Existe una rectora pública de referencia técnico científica que presta servicios forenses a la administración de justicia en aras de contribuir al restablecimiento de los derechos de los ciudadanos, a partir de dictámenes. Ese ente, es el Sistema Nacional de Medicina Legal y Ciencias Forenses con ocho direcciones regionales y seccionales en todo el territorio nacional. Para nuestro caso, existe una Dirección regional (sur) con sede en Neiva y esta a su vez tiene la seccional del Tolima con cinco unidades básicas en Chaparral, Espinal, Mariquita, El Líbano y La Dorada. Paradójicamente la seccional Caldas -cuya Regional es Pereira- solo tiene seis unidades básicas (Chinchiná, Riosucio; Manzanares; Aguadas; Salamina y Anserma) y no tiene en su haber al puerto caldense.

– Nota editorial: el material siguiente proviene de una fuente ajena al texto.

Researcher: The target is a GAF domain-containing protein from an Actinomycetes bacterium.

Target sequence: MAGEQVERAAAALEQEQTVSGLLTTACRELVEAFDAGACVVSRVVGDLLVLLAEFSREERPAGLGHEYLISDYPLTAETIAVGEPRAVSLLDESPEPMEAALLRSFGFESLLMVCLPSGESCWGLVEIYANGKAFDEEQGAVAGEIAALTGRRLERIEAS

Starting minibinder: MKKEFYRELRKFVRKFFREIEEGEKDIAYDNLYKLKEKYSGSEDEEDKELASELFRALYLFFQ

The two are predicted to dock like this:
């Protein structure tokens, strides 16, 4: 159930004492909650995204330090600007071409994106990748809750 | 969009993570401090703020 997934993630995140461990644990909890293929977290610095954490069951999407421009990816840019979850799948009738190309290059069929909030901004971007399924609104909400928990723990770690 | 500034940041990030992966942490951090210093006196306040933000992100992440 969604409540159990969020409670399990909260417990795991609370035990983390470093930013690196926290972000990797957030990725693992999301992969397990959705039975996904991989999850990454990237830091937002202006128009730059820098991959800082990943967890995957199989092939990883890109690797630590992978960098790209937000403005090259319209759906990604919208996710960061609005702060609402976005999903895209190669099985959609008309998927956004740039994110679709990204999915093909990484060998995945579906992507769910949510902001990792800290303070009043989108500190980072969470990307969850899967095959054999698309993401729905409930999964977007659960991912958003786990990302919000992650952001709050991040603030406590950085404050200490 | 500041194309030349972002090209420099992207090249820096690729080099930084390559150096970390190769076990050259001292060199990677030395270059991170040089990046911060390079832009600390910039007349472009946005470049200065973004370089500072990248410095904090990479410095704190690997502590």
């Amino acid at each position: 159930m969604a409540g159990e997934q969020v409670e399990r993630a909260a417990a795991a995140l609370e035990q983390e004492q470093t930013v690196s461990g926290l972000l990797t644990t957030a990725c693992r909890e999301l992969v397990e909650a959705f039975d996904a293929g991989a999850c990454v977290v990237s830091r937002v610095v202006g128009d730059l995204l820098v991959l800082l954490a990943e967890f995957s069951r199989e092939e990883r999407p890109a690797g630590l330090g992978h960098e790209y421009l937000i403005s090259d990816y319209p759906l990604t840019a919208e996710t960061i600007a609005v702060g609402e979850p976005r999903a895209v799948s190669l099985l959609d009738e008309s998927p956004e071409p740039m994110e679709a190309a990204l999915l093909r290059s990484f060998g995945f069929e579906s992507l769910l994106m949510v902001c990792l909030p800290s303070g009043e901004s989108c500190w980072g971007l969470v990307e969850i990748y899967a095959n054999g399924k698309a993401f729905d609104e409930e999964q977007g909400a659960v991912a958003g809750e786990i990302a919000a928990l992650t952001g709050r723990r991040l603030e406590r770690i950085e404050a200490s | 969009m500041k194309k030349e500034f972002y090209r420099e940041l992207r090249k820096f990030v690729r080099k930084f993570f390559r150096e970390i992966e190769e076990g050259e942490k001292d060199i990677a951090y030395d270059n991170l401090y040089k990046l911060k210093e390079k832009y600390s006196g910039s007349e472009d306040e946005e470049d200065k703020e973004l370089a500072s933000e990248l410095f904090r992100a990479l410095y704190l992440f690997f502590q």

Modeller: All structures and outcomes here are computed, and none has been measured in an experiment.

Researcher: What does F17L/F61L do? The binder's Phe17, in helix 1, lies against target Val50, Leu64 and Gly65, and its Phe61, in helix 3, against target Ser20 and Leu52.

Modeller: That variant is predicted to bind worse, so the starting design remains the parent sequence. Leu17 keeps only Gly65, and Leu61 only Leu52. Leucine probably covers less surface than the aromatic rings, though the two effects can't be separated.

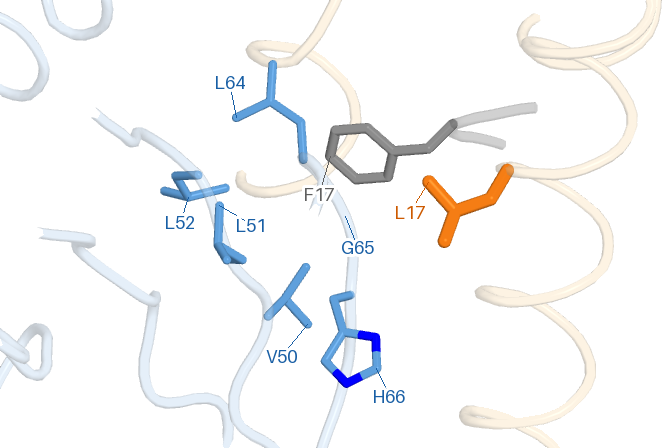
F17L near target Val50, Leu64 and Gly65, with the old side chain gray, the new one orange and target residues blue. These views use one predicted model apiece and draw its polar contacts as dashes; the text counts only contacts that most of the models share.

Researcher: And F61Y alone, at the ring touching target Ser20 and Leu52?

Pues bien. En un costado del CERES, de La Dorada, funcionaba en dos pequeños cuartos y un archivo, medicina legal. Espacio que durante años ocupó gracias a un convenio tácito entre el Hospital y la administración local (Dos grandes rivales políticos). Lógicamente el hacinamiento, dado el alto número de lesiones personales –por riñas y accidentes de tránsito, entre otros- aunado a los abusos sexuales – tan comunes con infantes en esta zona- y la violencia intrafamiliar, terminó pasándole factura a medicina legal, haciéndose imperioso exigir un local más amplio e higiénico.
El entonces Alcalde Erwin Arias, a lo sherpa Vargasllerista, se hizo el desentendido. El gobernador Guido Echeverry, en su momento, colgaba ya de un inciso y el actual mandatario –El encargado- poco sabe del caso. El único que quiso entender la situación fue el burgomaestre Diego Pineda, quien habló con el Director general, Carlos Eduardo Valdez y se comprometió con entregarle una mejor sede. Amagaron con medir, tiraron línea, botaron escape y con sosería metástica, Medicina legal, terminó yéndose para Honda, a operar en el Hospital San Juan de Dios. Hasta ese puerto tolimense, deben ir los doradenses a buscar elementos para que se haga justicia. Los funcionarios recuerdan como se buscaban soluciones en los directorios verdes, rojos y anaranjados. No hubo Dios posible. Se habló de firmas y la cosa tampoco funcionó. En el fondo como, entre más se sabe, menos se asegura, el tema terminó siendo un mal rollo entre el Lizcanismo y el Vargasllerismo. La secuela, fue una población, con altos índices de lesiones y desprotegida. Las necropsias, vienen a hacerlas en el San Félix desde Honda. Los médicos rurales hacen a medias el primer nivel, mientras las secuelas y adendas siguen en Honda.” Muchos doradenses han tenido que empeñar hasta la olla pitadora para llegar hasta acá” dicen en la unidad de Honda. Como se sabe, el primer paso para salir de un hoyo es dejar de cavar y el que tiene el oro hace la regla. Por eso mejor dejaron la cosa así, mientras el antiguo local se en rastroja al lado de saneamiento ambiental. Pero muchos no olvidan. “El alma tiene ilusiones, como el pájaro alas, eso es lo que la sostiene” decía Víctor Hugo
Al final el Doctor MacDougall, aprovechó a los internos de la Casa Franca de Cullis para Tísicos, para hacer su experimento sobre el peso del alma, el New York Times y el Washington Post, lo registraron: el alma pesa 21 gramos!
A propósito ¿es usted de los optimistas o pesimistas?